P: Para que quede claro: Vd. parte de que sí hay cambio climático, pero afirma que el debate sobre este asunto está marcado por el alarmismo y trufado de malas propuestas.
R: Me defino como un realista en materia de cambio climático. Coincido con la tesis central de los informes de la ONU, porque sí creo que las temperaturas están tendiendo a subir, que la actividad económica del hombre exacerba ese aumento y que todo ello puede tener consecuencias negativas. Pero, de igual manera, pienso que es fundamental decir que no podemos tratar este asunto como si fuese más grave de lo que realmente es. Los datos demuestran que hay demasiado alarmismo en los grandes debates medioambientales.
A menudo vemos que los políticos exageran la gravedad de determinados problemas para atraer un mayor apoyo hacia sus causas. No ocurre solo con el cambio climático. Pero no tenemos que basar el debate sobre estas cuestiones en el miedo, generando un alarmismo excesivo porque, si tomamos soluciones de esa forma, acabamos apostando por políticas que son muy costosas y que no son muy eficientes.
Pensemos, por ejemplo, en el coche eléctrico. Se ofrecen muchas ayudas a esta tecnología, con subsidios de 5.000 euros o más en muchos países europeos, pero la caída de emisiones equivalente es muy pequeña, se compra a 300 euros en los mercados de emisiones. Por lo tanto, no hay que destinar mucho dinero a financiar programas que nos hacen sentir bien, pero que no tienen un impacto notable. Hay que ser eficientes.
P: ¿A quién le echamos la culpa de ese alarmismo? ¿A la ONU, a los políticos, a los medios, a activistas como Greta Thunberg…?

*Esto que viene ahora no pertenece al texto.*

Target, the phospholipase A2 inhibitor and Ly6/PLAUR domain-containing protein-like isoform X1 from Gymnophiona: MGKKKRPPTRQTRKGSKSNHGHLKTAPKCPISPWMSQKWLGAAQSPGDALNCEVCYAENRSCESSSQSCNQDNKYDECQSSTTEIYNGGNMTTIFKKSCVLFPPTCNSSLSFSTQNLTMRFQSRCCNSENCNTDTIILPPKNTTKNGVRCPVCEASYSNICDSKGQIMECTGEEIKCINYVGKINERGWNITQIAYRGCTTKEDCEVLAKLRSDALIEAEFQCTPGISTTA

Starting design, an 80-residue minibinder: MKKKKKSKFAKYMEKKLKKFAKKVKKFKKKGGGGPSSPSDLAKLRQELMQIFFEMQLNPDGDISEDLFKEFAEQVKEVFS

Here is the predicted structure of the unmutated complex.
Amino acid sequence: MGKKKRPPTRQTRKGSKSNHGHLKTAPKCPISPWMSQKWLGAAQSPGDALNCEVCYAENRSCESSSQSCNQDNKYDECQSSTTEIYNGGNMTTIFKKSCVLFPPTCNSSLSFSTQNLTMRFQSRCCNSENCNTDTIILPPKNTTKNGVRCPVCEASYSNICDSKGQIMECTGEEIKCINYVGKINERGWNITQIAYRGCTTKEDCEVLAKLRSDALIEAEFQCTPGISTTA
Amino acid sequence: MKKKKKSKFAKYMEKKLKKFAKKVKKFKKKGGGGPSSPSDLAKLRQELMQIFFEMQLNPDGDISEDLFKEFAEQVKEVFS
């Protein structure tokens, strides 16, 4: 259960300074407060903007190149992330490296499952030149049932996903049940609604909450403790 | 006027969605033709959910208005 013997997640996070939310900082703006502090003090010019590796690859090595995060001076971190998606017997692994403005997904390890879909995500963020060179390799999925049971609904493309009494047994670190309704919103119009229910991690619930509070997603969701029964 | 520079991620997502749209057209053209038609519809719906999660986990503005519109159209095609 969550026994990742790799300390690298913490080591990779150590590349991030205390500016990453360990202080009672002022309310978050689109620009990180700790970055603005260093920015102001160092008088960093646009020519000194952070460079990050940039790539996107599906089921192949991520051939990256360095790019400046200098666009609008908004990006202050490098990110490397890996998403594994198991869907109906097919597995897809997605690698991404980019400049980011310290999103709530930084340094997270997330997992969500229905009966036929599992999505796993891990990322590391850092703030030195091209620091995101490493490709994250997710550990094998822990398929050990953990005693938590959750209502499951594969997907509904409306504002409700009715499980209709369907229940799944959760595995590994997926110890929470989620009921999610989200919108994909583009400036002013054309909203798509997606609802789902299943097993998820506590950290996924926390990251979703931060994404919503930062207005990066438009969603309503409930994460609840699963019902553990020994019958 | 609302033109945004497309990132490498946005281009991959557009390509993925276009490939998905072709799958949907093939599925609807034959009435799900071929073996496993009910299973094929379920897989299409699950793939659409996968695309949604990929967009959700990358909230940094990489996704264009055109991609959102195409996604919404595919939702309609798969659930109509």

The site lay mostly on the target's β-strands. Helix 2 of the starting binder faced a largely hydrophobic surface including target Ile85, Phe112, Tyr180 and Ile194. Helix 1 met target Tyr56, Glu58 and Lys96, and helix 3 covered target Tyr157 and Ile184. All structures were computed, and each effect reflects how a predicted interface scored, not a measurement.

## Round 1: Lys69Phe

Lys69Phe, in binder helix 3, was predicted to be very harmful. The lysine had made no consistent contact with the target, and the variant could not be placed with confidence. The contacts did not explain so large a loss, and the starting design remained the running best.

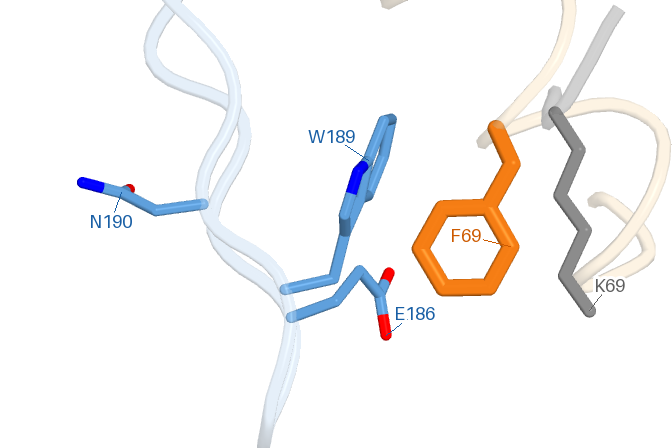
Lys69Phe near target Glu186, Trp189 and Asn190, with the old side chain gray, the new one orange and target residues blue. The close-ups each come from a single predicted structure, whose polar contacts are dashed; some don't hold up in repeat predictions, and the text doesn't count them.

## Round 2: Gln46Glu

R: Más que hablar de culpas, lo importante es hablar de soluciones, pero no nos engañemos, hay factores clave en este debate. Los medios, por ejemplo, tienden a cubrir las malas noticias y no tanto las buenas. Max Roser, de la Universidad de Oxford, ha explicado que, durante los últimos veinticinco años, la pobreza ha bajado a un ritmo de 130.000 personas cada día. ¿Qué portada de periódico ha recogido esa evolución histórica y extraordinariamente positiva? Ninguna.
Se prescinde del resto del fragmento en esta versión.